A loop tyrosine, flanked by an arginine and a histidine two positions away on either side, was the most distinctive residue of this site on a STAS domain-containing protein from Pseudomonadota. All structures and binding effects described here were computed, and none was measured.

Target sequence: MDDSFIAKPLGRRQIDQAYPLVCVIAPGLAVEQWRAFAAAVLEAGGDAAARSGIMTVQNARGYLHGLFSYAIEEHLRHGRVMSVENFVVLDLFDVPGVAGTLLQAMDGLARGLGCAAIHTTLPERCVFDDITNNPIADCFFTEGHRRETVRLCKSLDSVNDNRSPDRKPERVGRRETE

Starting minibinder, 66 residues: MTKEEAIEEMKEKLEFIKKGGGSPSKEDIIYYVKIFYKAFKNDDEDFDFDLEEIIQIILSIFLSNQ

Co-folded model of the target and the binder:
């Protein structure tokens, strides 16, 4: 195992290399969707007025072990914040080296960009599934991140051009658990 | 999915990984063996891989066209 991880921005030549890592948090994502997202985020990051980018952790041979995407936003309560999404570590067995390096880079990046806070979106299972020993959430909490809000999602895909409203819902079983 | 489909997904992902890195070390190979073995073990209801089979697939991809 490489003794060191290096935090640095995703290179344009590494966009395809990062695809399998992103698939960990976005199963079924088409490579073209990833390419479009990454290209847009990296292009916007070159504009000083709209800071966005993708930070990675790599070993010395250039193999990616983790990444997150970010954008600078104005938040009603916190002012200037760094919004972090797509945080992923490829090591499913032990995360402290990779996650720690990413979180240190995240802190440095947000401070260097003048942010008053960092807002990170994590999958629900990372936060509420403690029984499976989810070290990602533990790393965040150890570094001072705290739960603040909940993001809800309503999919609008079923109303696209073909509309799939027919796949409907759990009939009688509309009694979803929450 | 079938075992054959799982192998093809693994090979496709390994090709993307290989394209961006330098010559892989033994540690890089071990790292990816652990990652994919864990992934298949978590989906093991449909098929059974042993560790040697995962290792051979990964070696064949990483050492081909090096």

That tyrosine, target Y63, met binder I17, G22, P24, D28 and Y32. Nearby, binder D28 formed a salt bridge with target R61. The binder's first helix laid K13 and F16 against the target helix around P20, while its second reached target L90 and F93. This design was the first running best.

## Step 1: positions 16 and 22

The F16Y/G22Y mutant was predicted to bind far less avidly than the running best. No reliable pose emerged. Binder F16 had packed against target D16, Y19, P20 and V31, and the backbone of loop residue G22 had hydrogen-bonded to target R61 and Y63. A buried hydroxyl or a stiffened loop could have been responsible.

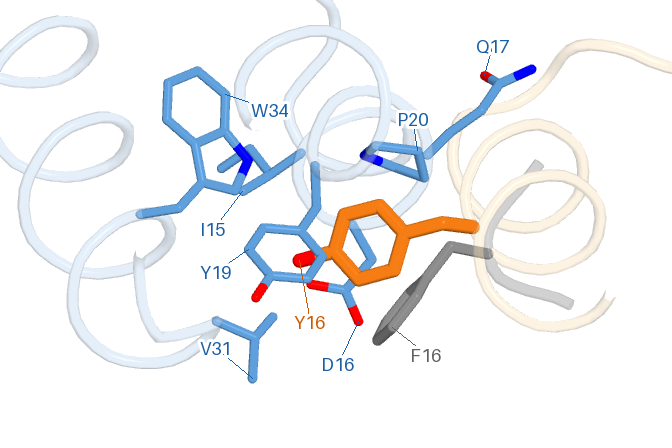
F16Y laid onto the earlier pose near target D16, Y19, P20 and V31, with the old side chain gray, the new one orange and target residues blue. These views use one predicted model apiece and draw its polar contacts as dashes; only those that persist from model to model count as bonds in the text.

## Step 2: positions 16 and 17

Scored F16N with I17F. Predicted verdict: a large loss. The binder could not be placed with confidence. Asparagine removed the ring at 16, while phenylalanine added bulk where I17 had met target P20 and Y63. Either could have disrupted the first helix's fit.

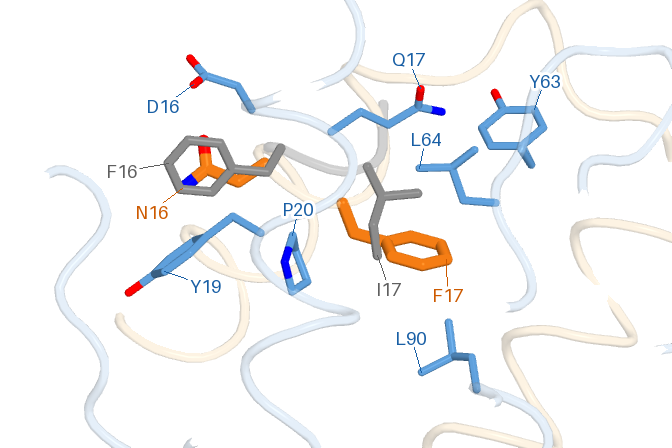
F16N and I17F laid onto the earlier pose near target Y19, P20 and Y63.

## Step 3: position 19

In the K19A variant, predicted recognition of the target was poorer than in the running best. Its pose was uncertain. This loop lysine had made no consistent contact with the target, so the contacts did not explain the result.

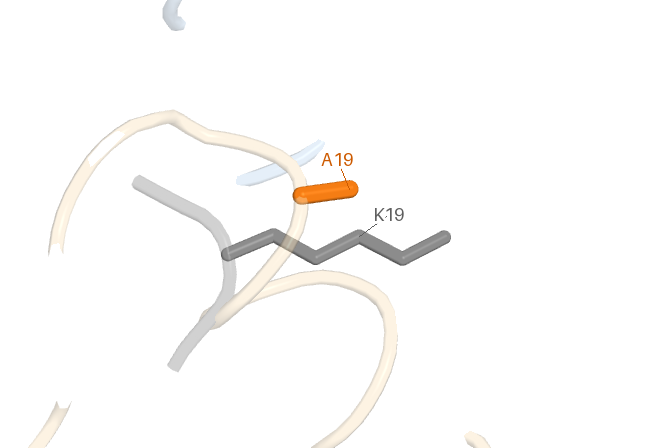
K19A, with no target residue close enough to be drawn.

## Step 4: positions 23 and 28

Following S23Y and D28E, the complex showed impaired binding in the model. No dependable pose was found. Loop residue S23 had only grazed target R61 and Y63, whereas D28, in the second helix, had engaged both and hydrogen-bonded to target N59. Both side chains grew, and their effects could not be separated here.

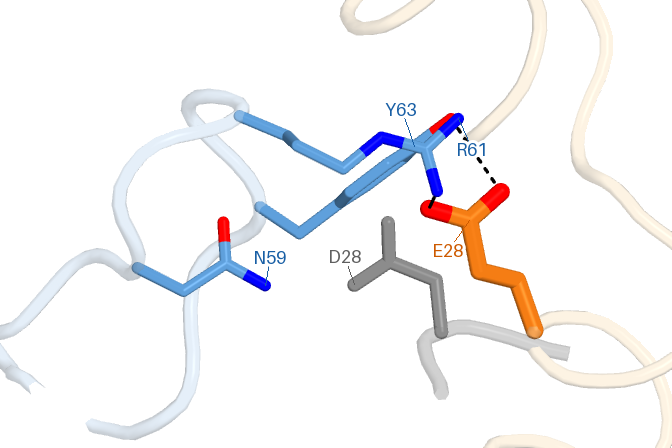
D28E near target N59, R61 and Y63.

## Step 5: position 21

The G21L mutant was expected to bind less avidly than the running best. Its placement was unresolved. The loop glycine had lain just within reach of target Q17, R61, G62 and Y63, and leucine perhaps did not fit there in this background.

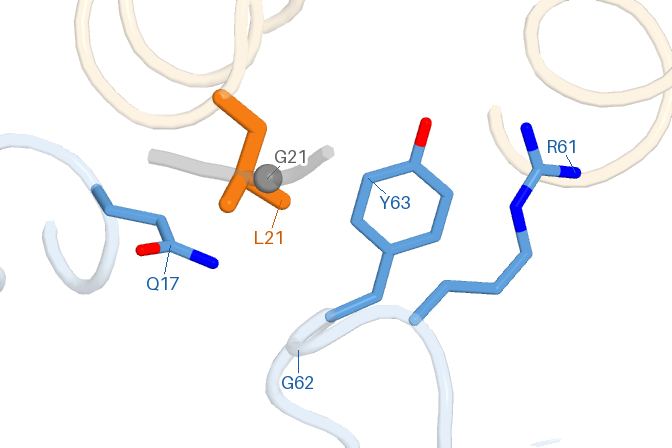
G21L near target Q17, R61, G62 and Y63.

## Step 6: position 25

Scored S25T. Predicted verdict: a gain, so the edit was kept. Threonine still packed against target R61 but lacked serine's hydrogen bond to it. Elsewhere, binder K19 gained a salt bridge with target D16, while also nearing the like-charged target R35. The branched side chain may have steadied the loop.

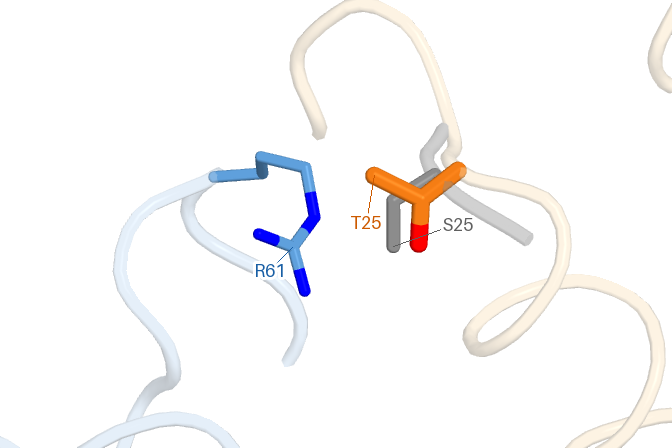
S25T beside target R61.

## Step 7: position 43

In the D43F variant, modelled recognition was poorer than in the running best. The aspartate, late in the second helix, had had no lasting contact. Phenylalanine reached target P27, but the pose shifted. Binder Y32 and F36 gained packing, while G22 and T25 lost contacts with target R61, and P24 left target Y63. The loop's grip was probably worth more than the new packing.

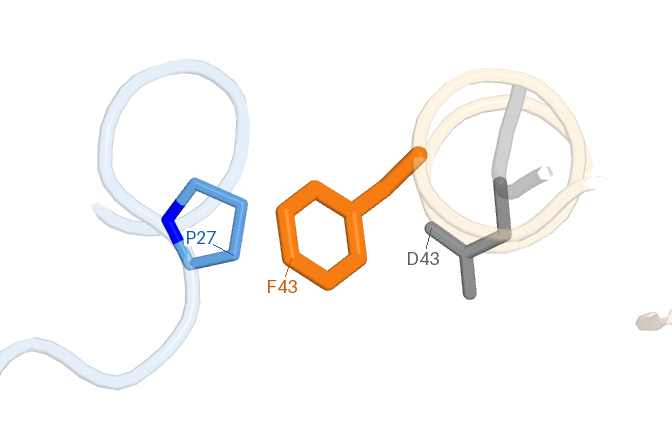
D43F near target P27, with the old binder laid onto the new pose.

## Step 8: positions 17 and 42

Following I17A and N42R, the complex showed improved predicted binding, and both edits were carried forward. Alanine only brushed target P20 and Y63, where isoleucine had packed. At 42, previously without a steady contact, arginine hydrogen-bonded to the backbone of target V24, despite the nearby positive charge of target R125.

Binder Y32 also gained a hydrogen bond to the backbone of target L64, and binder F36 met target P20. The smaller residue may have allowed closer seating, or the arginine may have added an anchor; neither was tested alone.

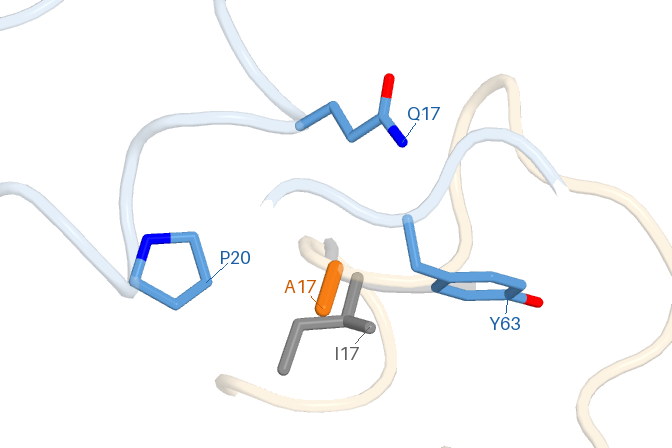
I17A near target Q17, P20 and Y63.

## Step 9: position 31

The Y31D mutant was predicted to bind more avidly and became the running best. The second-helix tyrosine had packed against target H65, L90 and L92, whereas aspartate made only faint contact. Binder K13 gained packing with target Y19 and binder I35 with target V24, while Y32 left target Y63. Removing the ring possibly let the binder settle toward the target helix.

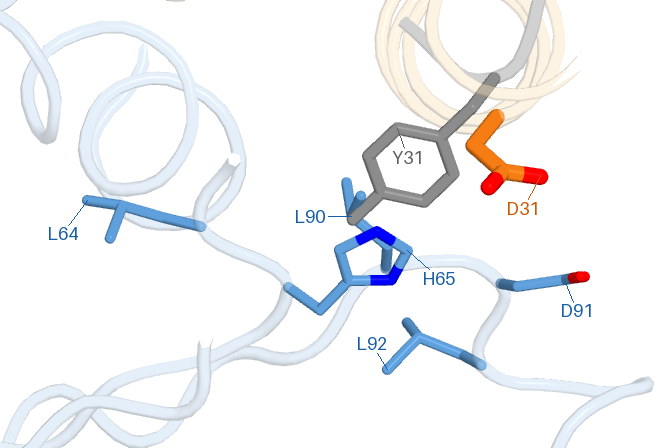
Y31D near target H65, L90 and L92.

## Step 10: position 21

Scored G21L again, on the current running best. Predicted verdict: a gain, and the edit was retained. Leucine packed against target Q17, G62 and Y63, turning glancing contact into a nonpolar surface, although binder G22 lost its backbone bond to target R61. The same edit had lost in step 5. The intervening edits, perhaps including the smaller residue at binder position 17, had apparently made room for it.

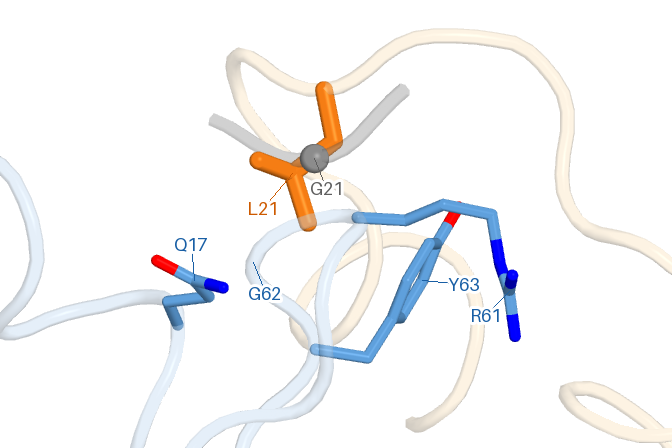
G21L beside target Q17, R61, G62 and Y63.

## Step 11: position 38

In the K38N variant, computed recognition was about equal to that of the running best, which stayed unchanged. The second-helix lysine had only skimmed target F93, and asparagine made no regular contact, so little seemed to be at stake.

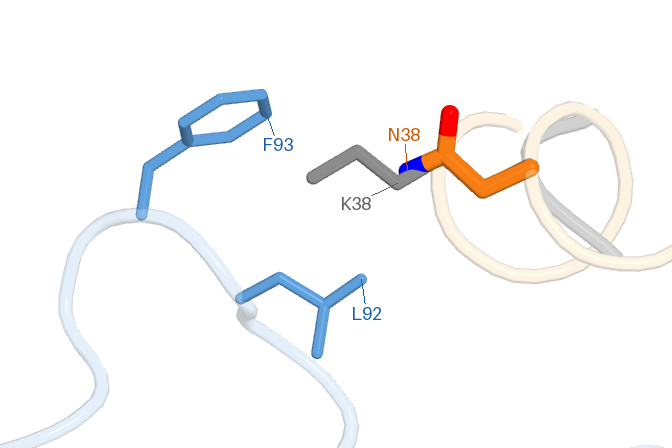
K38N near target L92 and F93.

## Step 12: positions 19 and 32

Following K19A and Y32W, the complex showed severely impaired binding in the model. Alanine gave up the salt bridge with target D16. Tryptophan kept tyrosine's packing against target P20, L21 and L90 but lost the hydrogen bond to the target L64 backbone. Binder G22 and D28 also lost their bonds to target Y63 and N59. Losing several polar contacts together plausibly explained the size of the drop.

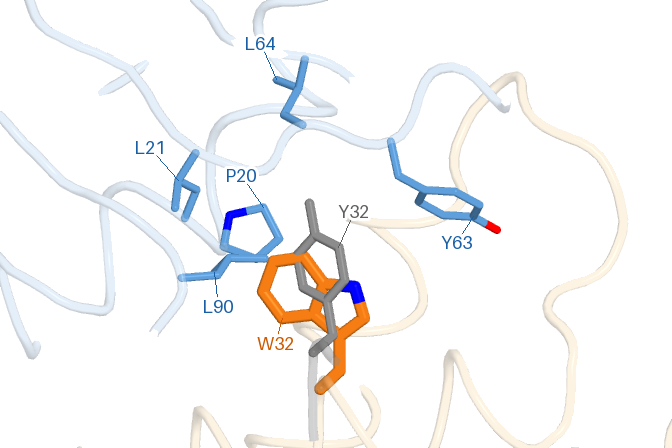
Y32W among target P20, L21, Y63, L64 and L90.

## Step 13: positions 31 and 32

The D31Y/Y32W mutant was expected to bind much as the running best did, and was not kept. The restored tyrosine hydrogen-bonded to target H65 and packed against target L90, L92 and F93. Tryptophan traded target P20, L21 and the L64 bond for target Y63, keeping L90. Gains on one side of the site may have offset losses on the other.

— WHAT THE TASK ASKS —
Produce an exact reproduction of the listing above, limited to the lines starting at the line with "## Step 3: position 19" and ending at the line with "D43F near target", both kept, with every picture left out.

— EXPECTED ANSWER —
## Step 3: position 19

In the K19A variant, predicted recognition of the target was poorer than in the running best. Its pose was uncertain. This loop lysine had made no consistent contact with the target, so the contacts did not explain the result.

K19A, with no target residue close enough to be drawn.

## Step 4: positions 23 and 28

Following S23Y and D28E, the complex showed impaired binding in the model. No dependable pose was found. Loop residue S23 had only grazed target R61 and Y63, whereas D28, in the second helix, had engaged both and hydrogen-bonded to target N59. Both side chains grew, and their effects could not be separated here.

D28E near target N59, R61 and Y63.

## Step 5: position 21

The G21L mutant was expected to bind less avidly than the running best. Its placement was unresolved. The loop glycine had lain just within reach of target Q17, R61, G62 and Y63, and leucine perhaps did not fit there in this background.

G21L near target Q17, R61, G62 and Y63.

## Step 6: position 25

Scored S25T. Predicted verdict: a gain, so the edit was kept. Threonine still packed against target R61 but lacked serine's hydrogen bond to it. Elsewhere, binder K19 gained a salt bridge with target D16, while also nearing the like-charged target R35. The branched side chain may have steadied the loop.

S25T beside target R61.

## Step 7: position 43

In the D43F variant, modelled recognition was poorer than in the running best. The aspartate, late in the second helix, had had no lasting contact. Phenylalanine reached target P27, but the pose shifted. Binder Y32 and F36 gained packing, while G22 and T25 lost contacts with target R61, and P24 left target Y63. The loop's grip was probably worth more than the new packing.

D43F near target P27, with the old binder laid onto the new pose.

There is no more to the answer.